Лоис же хоть и не вычеркнула Карен из списка живых окончательно, но, несомненно, проявила больший прагматизм, чем ее муж. Ознакомившись со статистикой относительно пациентов в коме и длительном вегетативном состоянии, она убедилась в том, что с каждым прожитым днем надежды на выздоровление Карен приближаются к нулю.
В начале беременности Карен Лоис относилась ко мне едва ли с большей теплотой, чем к анонимному донору спермы. Впрочем, она скоро поняла, что для юридического оформления опеки над ребенком ей потребуется мое согласие, а значит – придется быть со мной любезнее (что явно представляло для нее сущую пытку).
Я же с течением времени начинал все сильнее злиться на Лоис. Она ведь фактически отбирала у меня ребенка. Не то чтобы у меня была масса других выходов, но все равно – так было нечестно: просто ворваться в мой мир и вырвать из него ребенка. Только благодаря долгим разговорам с отцом, рисовавшим живописные картинки ожидавшего меня будущего, я был вынужден согласиться, что оставить малыша с Лоис будет правильнее всего.
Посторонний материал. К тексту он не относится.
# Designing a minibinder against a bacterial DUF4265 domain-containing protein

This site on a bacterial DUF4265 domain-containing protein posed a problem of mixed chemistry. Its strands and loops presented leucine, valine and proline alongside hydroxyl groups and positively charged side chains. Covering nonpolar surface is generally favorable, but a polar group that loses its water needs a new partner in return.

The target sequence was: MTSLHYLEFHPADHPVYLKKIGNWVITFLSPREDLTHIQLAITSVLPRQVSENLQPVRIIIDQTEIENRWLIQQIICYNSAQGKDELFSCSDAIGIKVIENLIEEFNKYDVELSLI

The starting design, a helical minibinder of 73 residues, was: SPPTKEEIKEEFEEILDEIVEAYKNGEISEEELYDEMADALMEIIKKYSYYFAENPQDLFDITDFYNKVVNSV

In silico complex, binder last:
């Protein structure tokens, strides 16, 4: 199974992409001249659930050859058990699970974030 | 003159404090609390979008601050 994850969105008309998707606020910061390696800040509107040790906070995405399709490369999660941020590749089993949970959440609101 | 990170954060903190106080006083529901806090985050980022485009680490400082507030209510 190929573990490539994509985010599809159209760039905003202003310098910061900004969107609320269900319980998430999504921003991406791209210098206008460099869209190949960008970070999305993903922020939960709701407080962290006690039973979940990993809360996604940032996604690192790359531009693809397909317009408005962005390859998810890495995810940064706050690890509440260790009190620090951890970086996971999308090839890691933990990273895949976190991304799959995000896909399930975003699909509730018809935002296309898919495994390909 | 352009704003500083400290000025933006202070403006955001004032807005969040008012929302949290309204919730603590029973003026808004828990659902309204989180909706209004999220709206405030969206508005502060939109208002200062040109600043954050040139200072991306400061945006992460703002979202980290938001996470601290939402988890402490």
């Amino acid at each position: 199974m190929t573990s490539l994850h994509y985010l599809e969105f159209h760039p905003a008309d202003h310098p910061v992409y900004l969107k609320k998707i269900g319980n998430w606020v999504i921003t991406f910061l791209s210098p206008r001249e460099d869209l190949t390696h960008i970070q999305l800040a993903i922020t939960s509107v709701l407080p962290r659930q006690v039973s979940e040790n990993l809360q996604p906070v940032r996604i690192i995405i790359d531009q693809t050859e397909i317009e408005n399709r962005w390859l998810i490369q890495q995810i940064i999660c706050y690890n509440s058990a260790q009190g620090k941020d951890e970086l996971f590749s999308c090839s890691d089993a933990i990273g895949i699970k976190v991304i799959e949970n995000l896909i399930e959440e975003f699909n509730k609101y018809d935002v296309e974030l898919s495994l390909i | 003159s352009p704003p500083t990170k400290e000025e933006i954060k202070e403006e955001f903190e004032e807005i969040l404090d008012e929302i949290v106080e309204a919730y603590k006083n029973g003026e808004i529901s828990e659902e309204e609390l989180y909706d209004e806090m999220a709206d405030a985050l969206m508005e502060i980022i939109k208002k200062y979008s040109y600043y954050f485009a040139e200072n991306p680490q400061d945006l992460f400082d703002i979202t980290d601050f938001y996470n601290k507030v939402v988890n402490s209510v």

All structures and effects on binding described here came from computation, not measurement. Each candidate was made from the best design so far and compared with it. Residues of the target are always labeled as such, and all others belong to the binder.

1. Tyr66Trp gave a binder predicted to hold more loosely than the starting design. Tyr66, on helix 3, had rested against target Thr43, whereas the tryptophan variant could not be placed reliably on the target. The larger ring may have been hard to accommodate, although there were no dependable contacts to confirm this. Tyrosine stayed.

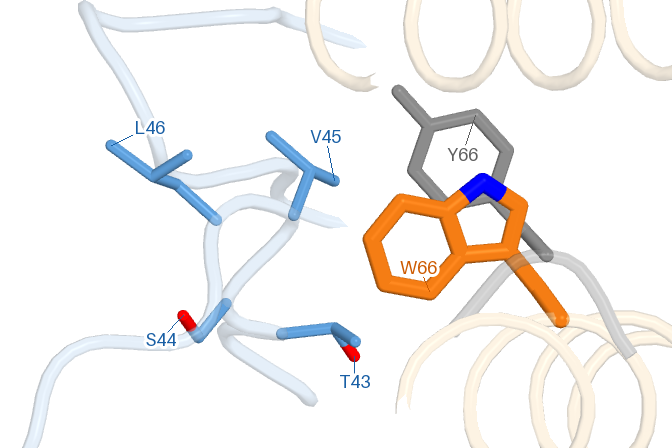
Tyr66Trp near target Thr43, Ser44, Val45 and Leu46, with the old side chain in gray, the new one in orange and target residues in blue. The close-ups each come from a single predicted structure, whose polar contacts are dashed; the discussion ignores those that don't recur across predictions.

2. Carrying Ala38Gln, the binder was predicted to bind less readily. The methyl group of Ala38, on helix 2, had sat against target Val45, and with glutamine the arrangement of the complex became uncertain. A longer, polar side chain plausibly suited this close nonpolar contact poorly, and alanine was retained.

По крайней мере, до поры до времени.
Мы встречались в больничных коридорах.
– Ах, Ричард, это ты. Привет. Ну что, еще один день? Растем-мудреем?
Верблюжьей шерсти пиджак, белые перчатки. Обмен любезностями давался ей нелегко. Относись она ко мне хорошо или плохо, творческого начала ей это не прибавляло. То немногое, что в ней было артистичного, по всей видимости, без остатка ушло на коллекционирование совиных фигурок. Встречаясь с Лоис в больнице или на улице, я был вынужден брать себя в руки, чтобы достойно выдержать проявления ее участливого ко мне отношения.
– Ричард, а ты не так уж плохо выглядишь. Я-то слышала, ты приболел. (Неловкая пауза.) М-м… тебе идет этот цвет, носи почаще. (Неловкая пауза.) Ну, она там. Все вроде нормально. (Лоис перестала называть дочь по имени, Карен была низведена ею до безликого «она».)
Лоис, снимая перчатки:
– Как родители?
Она явно менялась в лучшую сторону. Но что было тому причиной? Доверять ей полностью я все равно не мог. Несомненно было то, что Лоис ждала этого ребенка как своего собственного. Уверен, она хотела бы оказаться рядом с акушером во время родов, хотела бы вырвать младенца из матки, перегрызть искусственными зубами пуповину и сбежать с добычей, бросив Карен в беспробудном сне, забыв о ней раз и навсегда. Это позволило бы Лоис начать новый проект, подключить к освободившемуся после отключения Карен разъему новое устройство – новорожденного младенца.